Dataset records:
* * *
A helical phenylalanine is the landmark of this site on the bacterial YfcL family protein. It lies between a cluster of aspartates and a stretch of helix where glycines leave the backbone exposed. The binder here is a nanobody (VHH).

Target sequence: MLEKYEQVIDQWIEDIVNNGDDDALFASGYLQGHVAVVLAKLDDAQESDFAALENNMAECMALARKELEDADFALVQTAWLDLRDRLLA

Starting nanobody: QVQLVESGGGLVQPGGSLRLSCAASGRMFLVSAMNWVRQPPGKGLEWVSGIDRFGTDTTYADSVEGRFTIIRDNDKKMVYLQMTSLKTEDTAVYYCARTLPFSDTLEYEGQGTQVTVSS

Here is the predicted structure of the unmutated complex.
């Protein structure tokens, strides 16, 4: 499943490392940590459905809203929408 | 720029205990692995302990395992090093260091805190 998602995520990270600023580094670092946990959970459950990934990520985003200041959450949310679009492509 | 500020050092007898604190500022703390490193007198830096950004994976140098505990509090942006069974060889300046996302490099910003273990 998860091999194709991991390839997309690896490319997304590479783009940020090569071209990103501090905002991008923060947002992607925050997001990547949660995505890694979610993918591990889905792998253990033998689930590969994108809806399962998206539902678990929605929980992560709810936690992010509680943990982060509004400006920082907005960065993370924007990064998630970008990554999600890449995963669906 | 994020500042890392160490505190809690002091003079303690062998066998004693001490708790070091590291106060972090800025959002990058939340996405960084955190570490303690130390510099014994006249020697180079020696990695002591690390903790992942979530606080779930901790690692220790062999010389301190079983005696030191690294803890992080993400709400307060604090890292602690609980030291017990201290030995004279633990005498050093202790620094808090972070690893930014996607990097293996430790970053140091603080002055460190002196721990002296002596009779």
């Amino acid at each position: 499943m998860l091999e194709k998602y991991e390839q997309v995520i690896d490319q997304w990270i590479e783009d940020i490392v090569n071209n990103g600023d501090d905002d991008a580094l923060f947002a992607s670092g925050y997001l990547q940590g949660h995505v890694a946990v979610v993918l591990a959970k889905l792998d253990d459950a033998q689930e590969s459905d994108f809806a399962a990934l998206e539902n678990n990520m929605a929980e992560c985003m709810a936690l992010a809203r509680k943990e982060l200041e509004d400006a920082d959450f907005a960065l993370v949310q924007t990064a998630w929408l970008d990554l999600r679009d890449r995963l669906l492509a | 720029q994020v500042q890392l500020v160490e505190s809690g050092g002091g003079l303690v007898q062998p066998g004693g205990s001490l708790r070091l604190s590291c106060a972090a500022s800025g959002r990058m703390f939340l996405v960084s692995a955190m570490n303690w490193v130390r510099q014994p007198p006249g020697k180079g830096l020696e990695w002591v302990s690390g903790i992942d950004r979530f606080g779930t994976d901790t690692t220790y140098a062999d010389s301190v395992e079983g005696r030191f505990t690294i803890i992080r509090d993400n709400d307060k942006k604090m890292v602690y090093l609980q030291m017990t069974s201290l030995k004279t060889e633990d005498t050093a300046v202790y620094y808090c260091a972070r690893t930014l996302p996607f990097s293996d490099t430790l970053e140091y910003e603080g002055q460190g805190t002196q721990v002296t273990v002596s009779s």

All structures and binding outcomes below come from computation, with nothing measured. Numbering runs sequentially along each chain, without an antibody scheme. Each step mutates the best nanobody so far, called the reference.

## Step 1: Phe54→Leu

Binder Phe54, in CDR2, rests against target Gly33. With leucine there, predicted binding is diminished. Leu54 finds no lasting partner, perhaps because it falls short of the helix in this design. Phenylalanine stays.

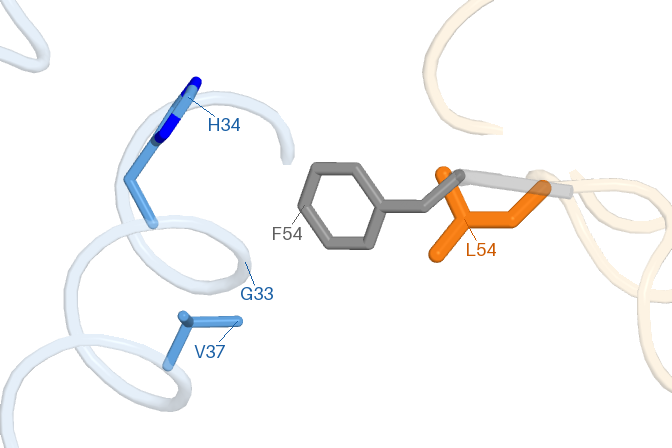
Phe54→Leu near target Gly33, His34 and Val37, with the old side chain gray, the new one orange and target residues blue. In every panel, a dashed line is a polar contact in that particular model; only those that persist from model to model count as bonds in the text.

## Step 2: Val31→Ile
* * *
→ **Exercise instructions**: Only the lines from the first line of the records through the line containing "Here is the" should be repeated, exactly as they appear.

→ **Completed task**:
A helical phenylalanine is the landmark of this site on the bacterial YfcL family protein. It lies between a cluster of aspartates and a stretch of helix where glycines leave the backbone exposed. The binder here is a nanobody (VHH).

Target sequence: MLEKYEQVIDQWIEDIVNNGDDDALFASGYLQGHVAVVLAKLDDAQESDFAALENNMAECMALARKELEDADFALVQTAWLDLRDRLLA

Starting nanobody: QVQLVESGGGLVQPGGSLRLSCAASGRMFLVSAMNWVRQPPGKGLEWVSGIDRFGTDTTYADSVEGRFTIIRDNDKKMVYLQMTSLKTEDTAVYYCARTLPFSDTLEYEGQGTQVTVSS

Here is the predicted structure of the unmutated complex.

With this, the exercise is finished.